Am Abend des siebenten Tages stolperte er abgerissen und verschwitzt auf eine Lichtung, die sich unversehens hinter einer Mauer von Gestrüpp geöffnet hatte. Er beschloß, hier die Nacht zu verbringen. Nachdem er sein Pferd versorgt hatte, machte er Feuer und aß die letzten Vorräte. Dann holte er wieder den Augenstein aus dem Beutel und schaute ihn an. Aber ob nun die Sonne schon zu tief stand oder der Schatten des Waldes sich düster über ihn legte: seine Farben blieben unter der glatten Oberfläche verborgen. Er sah nicht anders aus als irgendein runder Kiesel, den man aus einem Bach aufgelesen hat.

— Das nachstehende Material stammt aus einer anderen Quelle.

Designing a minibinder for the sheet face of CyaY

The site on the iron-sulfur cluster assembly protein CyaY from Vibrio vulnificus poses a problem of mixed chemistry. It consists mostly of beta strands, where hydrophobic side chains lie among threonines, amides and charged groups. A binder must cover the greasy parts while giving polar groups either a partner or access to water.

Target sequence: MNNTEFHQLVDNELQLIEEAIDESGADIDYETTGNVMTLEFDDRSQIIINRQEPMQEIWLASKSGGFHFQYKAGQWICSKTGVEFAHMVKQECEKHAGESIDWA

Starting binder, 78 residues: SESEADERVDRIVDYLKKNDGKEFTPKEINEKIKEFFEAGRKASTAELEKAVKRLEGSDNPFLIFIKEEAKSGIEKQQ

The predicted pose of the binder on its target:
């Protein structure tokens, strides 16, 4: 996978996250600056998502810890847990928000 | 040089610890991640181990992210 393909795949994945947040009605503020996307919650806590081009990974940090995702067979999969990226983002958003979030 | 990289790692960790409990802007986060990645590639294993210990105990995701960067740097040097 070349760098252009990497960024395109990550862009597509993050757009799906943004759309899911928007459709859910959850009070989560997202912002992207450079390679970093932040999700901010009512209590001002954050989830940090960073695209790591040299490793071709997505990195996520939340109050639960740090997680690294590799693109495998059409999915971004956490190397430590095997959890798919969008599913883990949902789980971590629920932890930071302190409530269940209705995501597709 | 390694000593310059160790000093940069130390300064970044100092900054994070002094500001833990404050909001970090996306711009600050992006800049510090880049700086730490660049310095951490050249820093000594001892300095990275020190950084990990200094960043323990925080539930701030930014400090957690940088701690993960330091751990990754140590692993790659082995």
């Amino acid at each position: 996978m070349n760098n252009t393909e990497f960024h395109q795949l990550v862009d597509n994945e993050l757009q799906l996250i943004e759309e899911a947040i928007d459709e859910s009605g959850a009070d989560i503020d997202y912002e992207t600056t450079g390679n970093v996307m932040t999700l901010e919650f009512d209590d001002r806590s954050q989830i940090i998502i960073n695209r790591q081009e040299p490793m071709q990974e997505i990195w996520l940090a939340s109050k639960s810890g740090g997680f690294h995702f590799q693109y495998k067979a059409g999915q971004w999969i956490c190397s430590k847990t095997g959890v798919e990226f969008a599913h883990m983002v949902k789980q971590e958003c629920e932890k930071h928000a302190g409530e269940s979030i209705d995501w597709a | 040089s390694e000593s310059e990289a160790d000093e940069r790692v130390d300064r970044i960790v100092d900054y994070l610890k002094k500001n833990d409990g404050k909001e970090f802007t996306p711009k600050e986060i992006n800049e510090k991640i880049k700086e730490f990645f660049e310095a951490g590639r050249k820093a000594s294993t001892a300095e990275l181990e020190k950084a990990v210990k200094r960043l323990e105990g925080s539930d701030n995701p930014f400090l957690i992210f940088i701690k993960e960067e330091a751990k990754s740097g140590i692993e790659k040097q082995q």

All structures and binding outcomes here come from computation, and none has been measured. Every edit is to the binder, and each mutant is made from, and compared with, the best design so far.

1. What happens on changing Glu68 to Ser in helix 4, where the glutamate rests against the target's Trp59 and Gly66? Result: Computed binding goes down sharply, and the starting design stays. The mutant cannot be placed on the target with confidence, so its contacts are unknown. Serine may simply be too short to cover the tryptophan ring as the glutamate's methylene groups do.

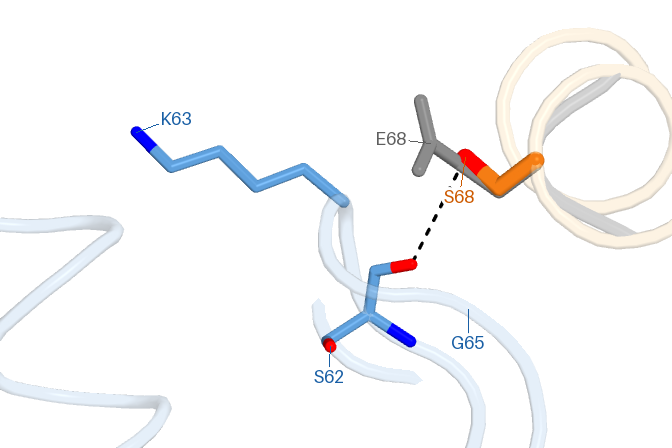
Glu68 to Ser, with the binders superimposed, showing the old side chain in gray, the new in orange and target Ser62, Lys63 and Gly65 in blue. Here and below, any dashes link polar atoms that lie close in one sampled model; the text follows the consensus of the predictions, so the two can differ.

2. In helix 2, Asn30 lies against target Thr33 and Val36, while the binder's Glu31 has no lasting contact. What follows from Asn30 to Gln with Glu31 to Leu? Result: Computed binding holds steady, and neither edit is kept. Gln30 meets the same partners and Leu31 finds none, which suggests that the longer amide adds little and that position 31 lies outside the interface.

»Ein hübsches Spielzeug hast du da«, sagte eine Stimme hinter ihm.

Lauscher fuhr herum und erblickte eine Frau, die an einem Baum lehnte. Diese Frau schien ihm über die Maßen schön. Sie schaute ihn aus ihren dunkelblauen Augen an, und diese Augen übten eine solche Gewalt auf ihn aus, daß es ihm Mühe machte, den Blick abzuwenden.

»Deine Augen sind schöner«, sagte er, und als er wieder auf seinen Stein blickte, erschien er ihm tatsächlich matt und glanzlos neben den Augen dieser Frau.

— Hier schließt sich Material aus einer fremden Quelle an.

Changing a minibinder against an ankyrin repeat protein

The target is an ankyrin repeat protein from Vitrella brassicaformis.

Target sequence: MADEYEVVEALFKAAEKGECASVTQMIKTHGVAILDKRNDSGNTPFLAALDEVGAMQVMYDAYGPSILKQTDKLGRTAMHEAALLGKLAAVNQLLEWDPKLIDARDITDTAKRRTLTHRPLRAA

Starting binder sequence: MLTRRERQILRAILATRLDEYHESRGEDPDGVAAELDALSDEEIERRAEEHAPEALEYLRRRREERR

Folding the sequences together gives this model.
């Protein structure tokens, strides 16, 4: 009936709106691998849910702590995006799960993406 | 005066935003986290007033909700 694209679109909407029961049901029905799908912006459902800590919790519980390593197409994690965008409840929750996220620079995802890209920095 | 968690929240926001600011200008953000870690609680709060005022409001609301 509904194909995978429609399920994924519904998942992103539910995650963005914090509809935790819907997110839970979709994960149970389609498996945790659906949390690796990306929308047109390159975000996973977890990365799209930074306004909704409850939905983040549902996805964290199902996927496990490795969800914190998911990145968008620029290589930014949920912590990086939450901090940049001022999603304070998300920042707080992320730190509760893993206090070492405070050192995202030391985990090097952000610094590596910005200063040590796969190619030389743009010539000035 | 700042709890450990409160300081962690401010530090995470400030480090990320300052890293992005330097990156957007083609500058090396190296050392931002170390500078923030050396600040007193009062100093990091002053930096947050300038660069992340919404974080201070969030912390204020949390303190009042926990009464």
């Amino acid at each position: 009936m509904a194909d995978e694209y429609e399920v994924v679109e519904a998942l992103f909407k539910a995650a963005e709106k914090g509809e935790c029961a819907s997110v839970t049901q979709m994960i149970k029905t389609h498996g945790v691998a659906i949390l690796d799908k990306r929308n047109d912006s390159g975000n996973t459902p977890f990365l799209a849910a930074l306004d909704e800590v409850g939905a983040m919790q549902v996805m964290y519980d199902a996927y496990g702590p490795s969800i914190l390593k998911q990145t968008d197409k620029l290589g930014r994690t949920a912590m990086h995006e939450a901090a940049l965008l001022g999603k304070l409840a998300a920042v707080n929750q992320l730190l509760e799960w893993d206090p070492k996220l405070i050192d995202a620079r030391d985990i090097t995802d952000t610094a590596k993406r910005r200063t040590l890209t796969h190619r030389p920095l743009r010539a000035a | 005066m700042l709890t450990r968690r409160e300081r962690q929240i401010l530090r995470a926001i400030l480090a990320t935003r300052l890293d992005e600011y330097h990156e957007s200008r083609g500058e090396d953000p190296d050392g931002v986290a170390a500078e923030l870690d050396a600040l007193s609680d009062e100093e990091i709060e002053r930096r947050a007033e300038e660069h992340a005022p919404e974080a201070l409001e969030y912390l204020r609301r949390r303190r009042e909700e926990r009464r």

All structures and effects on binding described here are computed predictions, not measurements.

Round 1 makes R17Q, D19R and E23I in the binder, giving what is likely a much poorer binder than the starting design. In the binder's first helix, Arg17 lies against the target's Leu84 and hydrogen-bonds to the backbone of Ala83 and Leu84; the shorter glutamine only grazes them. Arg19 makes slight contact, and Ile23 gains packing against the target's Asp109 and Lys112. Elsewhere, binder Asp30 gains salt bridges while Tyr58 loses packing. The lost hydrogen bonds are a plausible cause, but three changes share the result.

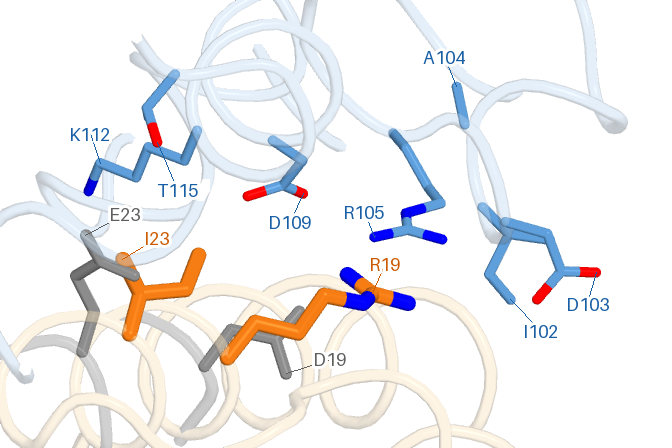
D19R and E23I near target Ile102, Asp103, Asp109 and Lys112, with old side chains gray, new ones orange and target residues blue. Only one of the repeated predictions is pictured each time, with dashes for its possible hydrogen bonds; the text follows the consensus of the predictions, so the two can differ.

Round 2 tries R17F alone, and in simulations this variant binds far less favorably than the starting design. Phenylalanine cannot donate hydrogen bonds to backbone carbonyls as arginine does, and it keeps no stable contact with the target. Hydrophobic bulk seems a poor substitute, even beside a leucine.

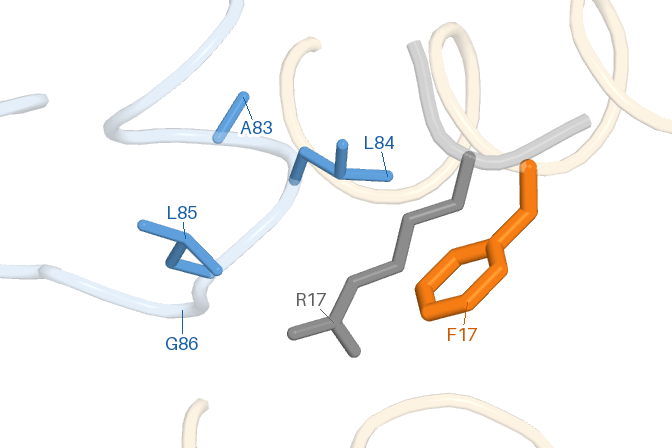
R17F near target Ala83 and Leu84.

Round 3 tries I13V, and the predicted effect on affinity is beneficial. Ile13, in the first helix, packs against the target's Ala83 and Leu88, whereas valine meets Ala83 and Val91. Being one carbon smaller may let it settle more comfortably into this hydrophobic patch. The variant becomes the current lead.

»Hat dich der Stein hierhergeführt?« fragte die Frau.

Lauscher blickte sie erstaunt an. Konnte das sein? Weswegen war er überhaupt hierhergekommen? Er wußte es nicht mehr. Wie hatte der alte Beutereiter geraunt: Folge dem Schimmer, folge dem Glanz – war es das, was er suchen und finden sollte?

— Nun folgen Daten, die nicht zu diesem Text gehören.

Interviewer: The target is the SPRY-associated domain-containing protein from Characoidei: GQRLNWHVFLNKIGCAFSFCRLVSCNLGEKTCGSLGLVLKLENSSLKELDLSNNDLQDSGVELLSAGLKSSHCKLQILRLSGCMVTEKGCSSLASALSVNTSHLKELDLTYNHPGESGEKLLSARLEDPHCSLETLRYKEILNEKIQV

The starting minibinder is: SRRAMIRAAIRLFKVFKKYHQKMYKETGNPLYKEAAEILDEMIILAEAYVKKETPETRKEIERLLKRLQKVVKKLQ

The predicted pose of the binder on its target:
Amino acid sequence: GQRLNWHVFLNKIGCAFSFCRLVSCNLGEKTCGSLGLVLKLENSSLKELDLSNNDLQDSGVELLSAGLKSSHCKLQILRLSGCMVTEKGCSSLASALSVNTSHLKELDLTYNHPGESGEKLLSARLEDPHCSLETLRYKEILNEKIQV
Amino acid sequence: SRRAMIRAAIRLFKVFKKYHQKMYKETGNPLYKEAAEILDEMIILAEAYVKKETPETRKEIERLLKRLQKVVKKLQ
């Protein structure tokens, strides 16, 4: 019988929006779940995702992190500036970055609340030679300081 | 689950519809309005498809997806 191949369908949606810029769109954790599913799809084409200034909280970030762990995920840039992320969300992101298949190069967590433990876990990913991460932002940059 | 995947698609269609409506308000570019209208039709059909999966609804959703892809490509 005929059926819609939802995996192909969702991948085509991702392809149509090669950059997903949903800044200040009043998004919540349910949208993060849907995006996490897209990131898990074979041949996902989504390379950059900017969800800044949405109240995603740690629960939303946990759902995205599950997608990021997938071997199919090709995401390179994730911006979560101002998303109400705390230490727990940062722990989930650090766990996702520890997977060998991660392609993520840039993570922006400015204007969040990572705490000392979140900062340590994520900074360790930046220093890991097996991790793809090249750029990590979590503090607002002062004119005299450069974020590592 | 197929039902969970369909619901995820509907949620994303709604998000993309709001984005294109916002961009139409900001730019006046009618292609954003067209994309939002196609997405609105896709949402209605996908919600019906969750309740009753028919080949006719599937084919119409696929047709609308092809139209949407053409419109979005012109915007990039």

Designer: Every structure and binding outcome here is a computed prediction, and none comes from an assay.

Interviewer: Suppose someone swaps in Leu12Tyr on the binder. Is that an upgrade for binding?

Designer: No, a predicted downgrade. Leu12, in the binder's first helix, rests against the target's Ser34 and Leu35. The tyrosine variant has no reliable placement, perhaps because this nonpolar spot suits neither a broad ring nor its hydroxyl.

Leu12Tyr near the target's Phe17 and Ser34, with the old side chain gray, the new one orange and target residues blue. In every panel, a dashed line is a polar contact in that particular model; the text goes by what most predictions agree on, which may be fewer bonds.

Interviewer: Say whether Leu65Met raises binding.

»Ich weiß nicht«, sagte er. »Vielleicht hat mich dieser Stein hergeführt.«

»Bist du ein Steinsucher?« fragte die Frau. »Dann bist du zum rechten Ort gekommen. Ich werde dir so schöne Steine zeigen, wie du in deinem Leben noch nie gesehen hast. Wie heißt du?«

»Man nennt mich Lauscher, den Sohn des Großen Brüllers.«

»Des Richters von Fraglund? Da hast du einen gewaltigen Mann zum Vater.«

»Das ist er wohl«, sagte Lauscher. »Und wer bist du?«

»Ich bin Gisa, die Herrin von Barleboog«, sagte die Frau. »Wenn dein Pferd nicht zu müde ist, dich noch ein paar Schritte zu tragen, brauchst du heute nicht auf dürrem Laub und Moos zu schlafen.«

Lauscher löschte das Feuer, packte sein Pferd auf und führte es am Halfter, während er neben Gisa über die Lichtung ging. Sie bogen um eine vorspringende Waldzunge, und da sah Lauscher das Schloß der Herrin von Barleboog vor sich liegen. Die Lichtung öffnete sich hier zu einem breiten Talkessel, in dessen Mitte das Schloß auf einem Hügel emporragte, gekrönt von Zinnen und Türmen, ein düsteres Gemäuer aus schwarzen Basaltblöcken, dessen gewaltiger Umriß die Landschaft beherrschte. Hier am Waldrand hatte Gisa ihr Pferd an einen Baum gebunden. Sie machte es los und schwang sich in den Sattel, ohne sich von Lauscher helfen zu lassen. Da saß auch er auf und ritt neben ihr durch den Talgrund und den steilen Weg hinauf zum Schloß. Als sie zum Tor kamen, wurde an rasselnden Ketten die Zugbrücke herabgelassen. Sie ritten hinüber, dann ging es durch eine düstere Einfahrt, die im Innenhof mündete. Eilfertig liefen Bedienstete herbei, nahmen Lauscher Pferd und Gepäck ab, und Gisa befahl ihnen, für den Gast ein Bad und frische Kleider herzurichten.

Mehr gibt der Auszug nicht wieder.